◆ What to produce ◆
Without the pictures, reproduce the records that follow exactly.

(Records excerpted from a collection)
:::::
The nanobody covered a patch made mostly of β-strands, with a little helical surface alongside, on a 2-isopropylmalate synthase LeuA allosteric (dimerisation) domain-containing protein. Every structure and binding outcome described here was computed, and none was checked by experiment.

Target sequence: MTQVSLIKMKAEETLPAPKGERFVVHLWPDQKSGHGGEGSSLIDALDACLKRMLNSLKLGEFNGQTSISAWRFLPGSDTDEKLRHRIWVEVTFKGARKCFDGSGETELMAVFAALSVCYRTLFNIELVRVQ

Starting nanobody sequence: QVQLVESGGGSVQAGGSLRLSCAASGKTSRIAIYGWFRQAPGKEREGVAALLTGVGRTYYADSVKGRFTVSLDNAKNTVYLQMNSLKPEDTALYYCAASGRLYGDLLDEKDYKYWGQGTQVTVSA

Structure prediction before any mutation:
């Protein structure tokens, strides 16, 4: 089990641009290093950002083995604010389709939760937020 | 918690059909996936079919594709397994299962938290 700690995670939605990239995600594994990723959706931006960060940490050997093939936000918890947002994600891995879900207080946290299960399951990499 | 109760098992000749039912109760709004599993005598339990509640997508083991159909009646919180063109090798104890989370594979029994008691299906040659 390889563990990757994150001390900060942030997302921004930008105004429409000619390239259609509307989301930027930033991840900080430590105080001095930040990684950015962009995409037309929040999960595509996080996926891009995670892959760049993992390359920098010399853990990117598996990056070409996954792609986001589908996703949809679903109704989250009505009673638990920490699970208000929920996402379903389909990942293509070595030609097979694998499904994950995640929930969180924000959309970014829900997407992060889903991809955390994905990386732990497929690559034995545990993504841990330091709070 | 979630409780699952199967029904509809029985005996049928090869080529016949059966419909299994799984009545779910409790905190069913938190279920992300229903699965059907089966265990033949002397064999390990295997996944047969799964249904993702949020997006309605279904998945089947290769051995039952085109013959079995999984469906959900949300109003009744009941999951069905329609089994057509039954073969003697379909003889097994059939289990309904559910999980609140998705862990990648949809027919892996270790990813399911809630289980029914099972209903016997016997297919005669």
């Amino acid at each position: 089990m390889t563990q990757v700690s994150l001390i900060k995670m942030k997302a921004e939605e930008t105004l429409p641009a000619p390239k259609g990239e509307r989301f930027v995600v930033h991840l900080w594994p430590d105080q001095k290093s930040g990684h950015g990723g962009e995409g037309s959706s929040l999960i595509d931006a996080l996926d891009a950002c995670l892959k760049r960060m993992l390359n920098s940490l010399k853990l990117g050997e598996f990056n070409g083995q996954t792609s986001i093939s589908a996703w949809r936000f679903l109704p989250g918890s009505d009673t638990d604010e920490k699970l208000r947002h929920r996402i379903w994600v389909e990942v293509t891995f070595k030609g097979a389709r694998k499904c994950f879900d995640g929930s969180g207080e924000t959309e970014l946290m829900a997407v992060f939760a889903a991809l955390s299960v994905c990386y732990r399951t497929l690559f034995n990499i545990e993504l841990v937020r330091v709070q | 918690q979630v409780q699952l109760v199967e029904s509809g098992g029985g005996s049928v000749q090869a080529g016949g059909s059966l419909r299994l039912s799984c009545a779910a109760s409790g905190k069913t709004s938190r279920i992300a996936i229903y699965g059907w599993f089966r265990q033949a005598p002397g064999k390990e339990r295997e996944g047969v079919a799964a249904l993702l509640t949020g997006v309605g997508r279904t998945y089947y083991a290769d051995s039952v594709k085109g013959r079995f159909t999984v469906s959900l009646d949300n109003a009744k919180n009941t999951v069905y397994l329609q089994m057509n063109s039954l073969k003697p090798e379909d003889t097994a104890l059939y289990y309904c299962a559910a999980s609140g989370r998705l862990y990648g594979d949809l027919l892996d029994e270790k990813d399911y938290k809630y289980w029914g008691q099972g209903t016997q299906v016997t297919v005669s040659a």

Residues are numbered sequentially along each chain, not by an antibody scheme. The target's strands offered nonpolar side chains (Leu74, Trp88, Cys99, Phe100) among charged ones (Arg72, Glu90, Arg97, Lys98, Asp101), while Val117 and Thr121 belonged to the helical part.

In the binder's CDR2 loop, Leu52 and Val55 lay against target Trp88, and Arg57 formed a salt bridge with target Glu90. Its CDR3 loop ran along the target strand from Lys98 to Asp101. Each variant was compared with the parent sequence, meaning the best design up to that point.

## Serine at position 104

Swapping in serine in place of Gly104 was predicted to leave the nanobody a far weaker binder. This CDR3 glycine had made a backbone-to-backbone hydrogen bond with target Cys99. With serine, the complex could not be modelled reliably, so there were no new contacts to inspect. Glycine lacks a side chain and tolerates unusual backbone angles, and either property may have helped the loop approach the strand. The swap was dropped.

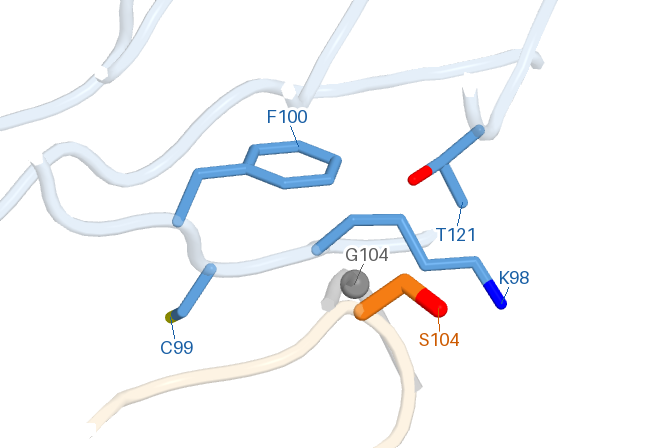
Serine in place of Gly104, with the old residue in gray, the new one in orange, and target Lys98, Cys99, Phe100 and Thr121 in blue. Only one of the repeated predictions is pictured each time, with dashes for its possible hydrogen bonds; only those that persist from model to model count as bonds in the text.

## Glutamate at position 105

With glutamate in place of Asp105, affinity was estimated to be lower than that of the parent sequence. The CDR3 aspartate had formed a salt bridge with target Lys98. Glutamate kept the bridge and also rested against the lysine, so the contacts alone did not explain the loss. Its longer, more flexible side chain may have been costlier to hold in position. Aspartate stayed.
:::::
◆ Answer for the task ◆
The nanobody covered a patch made mostly of β-strands, with a little helical surface alongside, on a 2-isopropylmalate synthase LeuA allosteric (dimerisation) domain-containing protein. Every structure and binding outcome described here was computed, and none was checked by experiment.

Target sequence: MTQVSLIKMKAEETLPAPKGERFVVHLWPDQKSGHGGEGSSLIDALDACLKRMLNSLKLGEFNGQTSISAWRFLPGSDTDEKLRHRIWVEVTFKGARKCFDGSGETELMAVFAALSVCYRTLFNIELVRVQ

Starting nanobody sequence: QVQLVESGGGSVQAGGSLRLSCAASGKTSRIAIYGWFRQAPGKEREGVAALLTGVGRTYYADSVKGRFTVSLDNAKNTVYLQMNSLKPEDTALYYCAASGRLYGDLLDEKDYKYWGQGTQVTVSA

Structure prediction before any mutation:
């Protein structure tokens, strides 16, 4: 089990641009290093950002083995604010389709939760937020 | 918690059909996936079919594709397994299962938290 700690995670939605990239995600594994990723959706931006960060940490050997093939936000918890947002994600891995879900207080946290299960399951990499 | 109760098992000749039912109760709004599993005598339990509640997508083991159909009646919180063109090798104890989370594979029994008691299906040659 390889563990990757994150001390900060942030997302921004930008105004429409000619390239259609509307989301930027930033991840900080430590105080001095930040990684950015962009995409037309929040999960595509996080996926891009995670892959760049993992390359920098010399853990990117598996990056070409996954792609986001589908996703949809679903109704989250009505009673638990920490699970208000929920996402379903389909990942293509070595030609097979694998499904994950995640929930969180924000959309970014829900997407992060889903991809955390994905990386732990497929690559034995545990993504841990330091709070 | 979630409780699952199967029904509809029985005996049928090869080529016949059966419909299994799984009545779910409790905190069913938190279920992300229903699965059907089966265990033949002397064999390990295997996944047969799964249904993702949020997006309605279904998945089947290769051995039952085109013959079995999984469906959900949300109003009744009941999951069905329609089994057509039954073969003697379909003889097994059939289990309904559910999980609140998705862990990648949809027919892996270790990813399911809630289980029914099972209903016997016997297919005669």
């Amino acid at each position: 089990m390889t563990q990757v700690s994150l001390i900060k995670m942030k997302a921004e939605e930008t105004l429409p641009a000619p390239k259609g990239e509307r989301f930027v995600v930033h991840l900080w594994p430590d105080q001095k290093s930040g990684h950015g990723g962009e995409g037309s959706s929040l999960i595509d931006a996080l996926d891009a950002c995670l892959k760049r960060m993992l390359n920098s940490l010399k853990l990117g050997e598996f990056n070409g083995q996954t792609s986001i093939s589908a996703w949809r936000f679903l109704p989250g918890s009505d009673t638990d604010e920490k699970l208000r947002h929920r996402i379903w994600v389909e990942v293509t891995f070595k030609g097979a389709r694998k499904c994950f879900d995640g929930s969180g207080e924000t959309e970014l946290m829900a997407v992060f939760a889903a991809l955390s299960v994905c990386y732990r399951t497929l690559f034995n990499i545990e993504l841990v937020r330091v709070q | 918690q979630v409780q699952l109760v199967e029904s509809g098992g029985g005996s049928v000749q090869a080529g016949g059909s059966l419909r299994l039912s799984c009545a779910a109760s409790g905190k069913t709004s938190r279920i992300a996936i229903y699965g059907w599993f089966r265990q033949a005598p002397g064999k390990e339990r295997e996944g047969v079919a799964a249904l993702l509640t949020g997006v309605g997508r279904t998945y089947y083991a290769d051995s039952v594709k085109g013959r079995f159909t999984v469906s959900l009646d949300n109003a009744k919180n009941t999951v069905y397994l329609q089994m057509n063109s039954l073969k003697p090798e379909d003889t097994a104890l059939y289990y309904c299962a559910a999980s609140g989370r998705l862990y990648g594979d949809l027919l892996d029994e270790k990813d399911y938290k809630y289980w029914g008691q099972g209903t016997q299906v016997t297919v005669s040659a």

Residues are numbered sequentially along each chain, not by an antibody scheme. The target's strands offered nonpolar side chains (Leu74, Trp88, Cys99, Phe100) among charged ones (Arg72, Glu90, Arg97, Lys98, Asp101), while Val117 and Thr121 belonged to the helical part.

In the binder's CDR2 loop, Leu52 and Val55 lay against target Trp88, and Arg57 formed a salt bridge with target Glu90. Its CDR3 loop ran along the target strand from Lys98 to Asp101. Each variant was compared with the parent sequence, meaning the best design up to that point.

## Serine at position 104

Swapping in serine in place of Gly104 was predicted to leave the nanobody a far weaker binder. This CDR3 glycine had made a backbone-to-backbone hydrogen bond with target Cys99. With serine, the complex could not be modelled reliably, so there were no new contacts to inspect. Glycine lacks a side chain and tolerates unusual backbone angles, and either property may have helped the loop approach the strand. The swap was dropped.

Serine in place of Gly104, with the old residue in gray, the new one in orange, and target Lys98, Cys99, Phe100 and Thr121 in blue. Only one of the repeated predictions is pictured each time, with dashes for its possible hydrogen bonds; only those that persist from model to model count as bonds in the text.

## Glutamate at position 105

With glutamate in place of Asp105, affinity was estimated to be lower than that of the parent sequence. The CDR3 aspartate had formed a salt bridge with target Lys98. Glutamate kept the bridge and also rested against the lysine, so the contacts alone did not explain the loss. Its longer, more flexible side chain may have been costlier to hold in position. Aspartate stayed.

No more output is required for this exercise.